Клара хотела бы еще что-нибудь вытянуть из Гейнца, но заметила, что он сам порывается что-то ей сказать. Застенчивость, которая нападала на него приступами, словно лихорадка, снова овладела им.

— Я хочу тебя пригласить, Клара… Сейчас ведь ярмарка… А у меня есть деньги!

Ярмарка!.. Это слово тоже вызывало у Клары воспоминания: несколько телег на берегу Видера, стреноженные кони. Брезентовая палатка; разбросанные прямо на траве пестрые куски материи, шали, чепцы, кухонная утварь… Хозяйки деловито простукивают посуду, присматриваются, принюхиваются, щупают материал, пробуют, потом, отвернувшись, подымают подол юбки, достают из чулка денежку. А дети шныряют кругом, осчастливленные гербовым пряником, леденцом в форме часовни, ниткой бус, плюшевым зайцем… Ярмарка!

Клара схватила Гейнца за руку, и они стремглав побежали вниз, к Старой рыночной площади, что за рядами кирпичных домов, дальше, дальше, туда, где начинается паутина кривых переулков. Они такие узкие, что хозяйки без натуги ведут беседу друг с другом, отворив окна и положив на подоконник цветные подушечки. Навалясь на них грудью, они затевают такое обсуждение вопросов дня, что куда там пивная, где сидят в это время их мужья!

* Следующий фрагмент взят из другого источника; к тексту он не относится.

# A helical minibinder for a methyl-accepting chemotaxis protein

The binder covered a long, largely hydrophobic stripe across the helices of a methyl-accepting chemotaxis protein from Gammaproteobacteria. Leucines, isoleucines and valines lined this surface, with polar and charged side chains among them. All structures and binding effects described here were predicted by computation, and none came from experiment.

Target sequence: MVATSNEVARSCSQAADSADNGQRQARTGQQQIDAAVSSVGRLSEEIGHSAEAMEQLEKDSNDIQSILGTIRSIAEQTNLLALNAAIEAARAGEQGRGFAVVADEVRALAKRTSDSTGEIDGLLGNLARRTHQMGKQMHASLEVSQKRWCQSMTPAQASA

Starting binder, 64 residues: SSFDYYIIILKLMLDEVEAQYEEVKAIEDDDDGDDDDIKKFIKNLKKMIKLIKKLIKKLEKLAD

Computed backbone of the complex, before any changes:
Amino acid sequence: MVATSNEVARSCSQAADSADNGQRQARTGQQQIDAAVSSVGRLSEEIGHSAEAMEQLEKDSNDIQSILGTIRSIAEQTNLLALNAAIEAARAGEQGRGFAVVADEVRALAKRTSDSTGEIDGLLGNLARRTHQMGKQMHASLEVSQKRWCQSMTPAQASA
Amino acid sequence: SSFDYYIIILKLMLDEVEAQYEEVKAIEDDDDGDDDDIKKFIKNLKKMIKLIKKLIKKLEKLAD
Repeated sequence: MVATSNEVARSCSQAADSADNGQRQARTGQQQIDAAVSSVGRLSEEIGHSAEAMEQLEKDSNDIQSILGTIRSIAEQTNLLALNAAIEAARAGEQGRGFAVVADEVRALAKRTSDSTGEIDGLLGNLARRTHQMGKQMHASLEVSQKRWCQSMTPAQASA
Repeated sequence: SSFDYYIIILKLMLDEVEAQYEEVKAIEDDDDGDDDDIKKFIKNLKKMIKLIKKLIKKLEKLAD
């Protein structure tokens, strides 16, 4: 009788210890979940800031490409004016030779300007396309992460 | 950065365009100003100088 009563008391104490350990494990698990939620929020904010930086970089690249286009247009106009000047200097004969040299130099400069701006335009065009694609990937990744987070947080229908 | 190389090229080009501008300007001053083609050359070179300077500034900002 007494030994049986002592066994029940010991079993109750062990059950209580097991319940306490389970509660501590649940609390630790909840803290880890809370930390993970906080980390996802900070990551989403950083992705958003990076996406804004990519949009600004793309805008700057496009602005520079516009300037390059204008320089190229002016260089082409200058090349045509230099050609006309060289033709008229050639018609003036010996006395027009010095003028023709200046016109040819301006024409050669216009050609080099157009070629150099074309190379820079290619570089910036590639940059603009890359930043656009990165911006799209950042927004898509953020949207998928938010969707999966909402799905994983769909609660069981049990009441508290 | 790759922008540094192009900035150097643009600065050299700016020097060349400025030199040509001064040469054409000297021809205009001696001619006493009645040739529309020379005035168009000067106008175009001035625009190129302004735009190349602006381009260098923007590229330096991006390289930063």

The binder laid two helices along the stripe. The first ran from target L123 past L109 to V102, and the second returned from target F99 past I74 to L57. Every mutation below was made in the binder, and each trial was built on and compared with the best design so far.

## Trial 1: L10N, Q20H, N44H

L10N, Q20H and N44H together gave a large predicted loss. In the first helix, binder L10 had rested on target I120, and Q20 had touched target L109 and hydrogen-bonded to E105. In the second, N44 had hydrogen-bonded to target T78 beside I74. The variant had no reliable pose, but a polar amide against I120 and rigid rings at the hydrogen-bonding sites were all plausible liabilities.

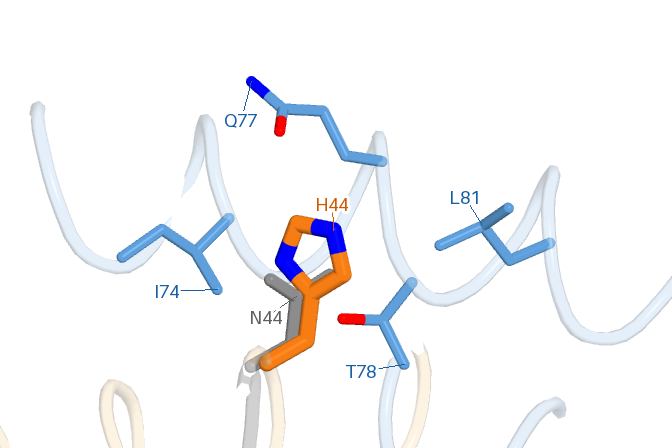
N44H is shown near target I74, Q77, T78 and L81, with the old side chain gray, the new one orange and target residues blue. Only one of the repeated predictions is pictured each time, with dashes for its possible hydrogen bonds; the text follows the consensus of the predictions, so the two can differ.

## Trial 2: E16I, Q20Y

И еще дальше бегут Клара и Гейнц, туда, где разбегаются кусты ольхи и все чаще открываются маленькие пустоши, поросшие вереском и остролистом, где уже чувствуется в воздухе, горьковатом и влажном, близость большой воды.

Когда-то ярмарки располагались на самом берегу реки, вытягиваясь вдоль длинным пестрым табором. Подплывали плавучие лавки; мостики, украшенные гирляндами зелени и флажками, перебрасывались на крутой берег, и если кто, зазевавшись, плюхался в воду, веселья и шуму становилось еще больше.

Это все видел Гейнц, когда был маленьким: дядюшка Корнелиус водил его сюда.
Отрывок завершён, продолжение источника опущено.